# WHAT YOU WILL DO
Copy, from the data below, each line that has the word "rather".

Dataset excerpts
[Start of section]

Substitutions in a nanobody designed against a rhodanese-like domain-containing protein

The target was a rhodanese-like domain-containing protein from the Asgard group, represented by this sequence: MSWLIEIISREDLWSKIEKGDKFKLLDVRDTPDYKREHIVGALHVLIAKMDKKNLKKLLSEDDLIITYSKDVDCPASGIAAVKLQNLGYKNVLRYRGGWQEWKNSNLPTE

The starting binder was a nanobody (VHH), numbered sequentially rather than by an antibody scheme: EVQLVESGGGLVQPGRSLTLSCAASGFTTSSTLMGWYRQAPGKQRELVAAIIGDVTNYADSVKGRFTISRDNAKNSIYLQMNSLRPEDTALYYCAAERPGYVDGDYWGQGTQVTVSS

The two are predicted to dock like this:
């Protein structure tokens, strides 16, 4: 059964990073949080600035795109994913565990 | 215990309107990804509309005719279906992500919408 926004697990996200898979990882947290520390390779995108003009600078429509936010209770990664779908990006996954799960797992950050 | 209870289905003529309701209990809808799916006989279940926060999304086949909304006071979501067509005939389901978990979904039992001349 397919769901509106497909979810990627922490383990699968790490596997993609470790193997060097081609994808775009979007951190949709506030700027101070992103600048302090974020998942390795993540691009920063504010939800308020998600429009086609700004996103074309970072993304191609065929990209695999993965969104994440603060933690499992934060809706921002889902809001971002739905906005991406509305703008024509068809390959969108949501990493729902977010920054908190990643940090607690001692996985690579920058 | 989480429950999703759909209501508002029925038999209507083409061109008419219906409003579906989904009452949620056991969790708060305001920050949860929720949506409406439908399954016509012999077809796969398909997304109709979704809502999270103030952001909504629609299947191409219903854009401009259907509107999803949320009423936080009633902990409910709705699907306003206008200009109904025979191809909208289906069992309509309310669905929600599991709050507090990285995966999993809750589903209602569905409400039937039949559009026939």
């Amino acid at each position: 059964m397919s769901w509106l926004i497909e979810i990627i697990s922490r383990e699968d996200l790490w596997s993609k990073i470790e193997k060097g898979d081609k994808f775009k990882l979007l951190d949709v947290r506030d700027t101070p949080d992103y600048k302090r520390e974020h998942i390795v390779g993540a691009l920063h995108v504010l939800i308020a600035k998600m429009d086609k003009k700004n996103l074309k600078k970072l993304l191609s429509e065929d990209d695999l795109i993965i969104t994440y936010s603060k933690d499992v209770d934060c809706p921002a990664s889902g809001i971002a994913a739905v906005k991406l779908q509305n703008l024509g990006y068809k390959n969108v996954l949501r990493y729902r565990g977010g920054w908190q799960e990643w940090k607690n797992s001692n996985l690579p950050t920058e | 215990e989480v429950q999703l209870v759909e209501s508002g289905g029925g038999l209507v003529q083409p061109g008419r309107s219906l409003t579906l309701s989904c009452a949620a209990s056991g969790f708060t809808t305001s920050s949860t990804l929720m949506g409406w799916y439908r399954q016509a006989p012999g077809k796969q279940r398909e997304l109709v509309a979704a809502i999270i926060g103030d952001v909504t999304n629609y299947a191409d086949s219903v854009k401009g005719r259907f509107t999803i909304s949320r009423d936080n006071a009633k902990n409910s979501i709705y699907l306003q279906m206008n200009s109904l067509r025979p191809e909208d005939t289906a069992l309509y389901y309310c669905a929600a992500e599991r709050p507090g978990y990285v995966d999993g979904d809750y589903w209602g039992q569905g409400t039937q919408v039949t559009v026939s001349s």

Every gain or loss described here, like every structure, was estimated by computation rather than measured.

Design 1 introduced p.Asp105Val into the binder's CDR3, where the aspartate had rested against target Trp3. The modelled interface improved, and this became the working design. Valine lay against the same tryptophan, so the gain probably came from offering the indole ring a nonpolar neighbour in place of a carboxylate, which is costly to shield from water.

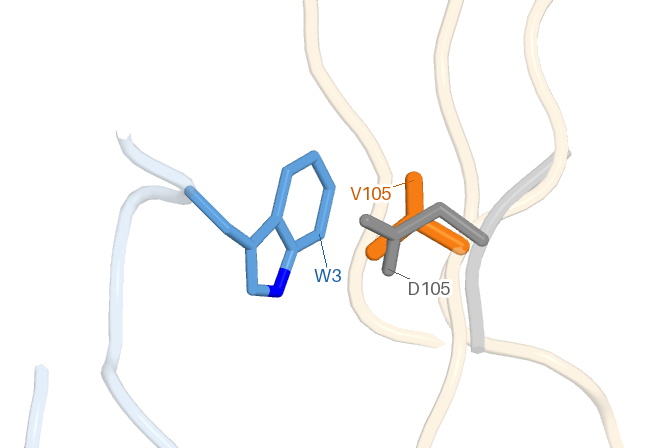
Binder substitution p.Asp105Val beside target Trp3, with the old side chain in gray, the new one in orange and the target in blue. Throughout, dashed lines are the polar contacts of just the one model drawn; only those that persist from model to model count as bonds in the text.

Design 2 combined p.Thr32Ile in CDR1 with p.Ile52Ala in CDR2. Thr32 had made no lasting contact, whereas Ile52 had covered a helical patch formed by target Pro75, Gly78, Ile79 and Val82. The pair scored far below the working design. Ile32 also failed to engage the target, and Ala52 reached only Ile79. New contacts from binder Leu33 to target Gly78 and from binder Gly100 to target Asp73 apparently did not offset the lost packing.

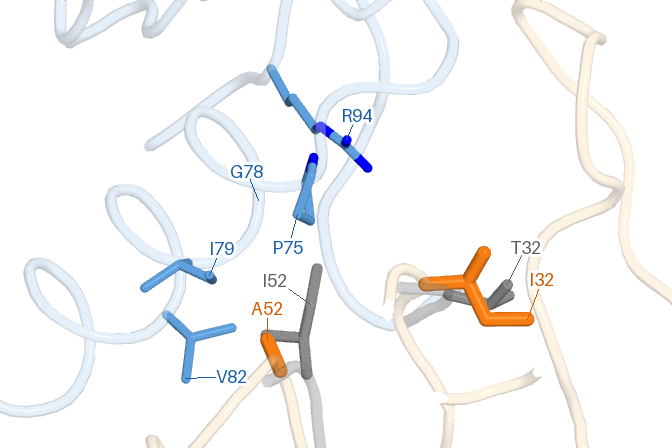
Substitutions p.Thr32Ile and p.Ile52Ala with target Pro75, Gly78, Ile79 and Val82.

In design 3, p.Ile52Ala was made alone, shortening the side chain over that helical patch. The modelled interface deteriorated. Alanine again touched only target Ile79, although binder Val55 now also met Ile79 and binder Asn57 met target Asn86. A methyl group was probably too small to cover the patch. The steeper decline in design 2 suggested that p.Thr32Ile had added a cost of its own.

[End of section]

# EXERCISE RESULT
The starting binder was a nanobody (VHH), numbered sequentially rather than by an antibody scheme: EVQLVESGGGLVQPGRSLTLSCAASGFTTSSTLMGWYRQAPGKQRELVAAIIGDVTNYADSVKGRFTISRDNAKNSIYLQMNSLRPEDTALYYCAAERPGYVDGDYWGQGTQVTVSS
Every gain or loss described here, like every structure, was estimated by computation rather than measured.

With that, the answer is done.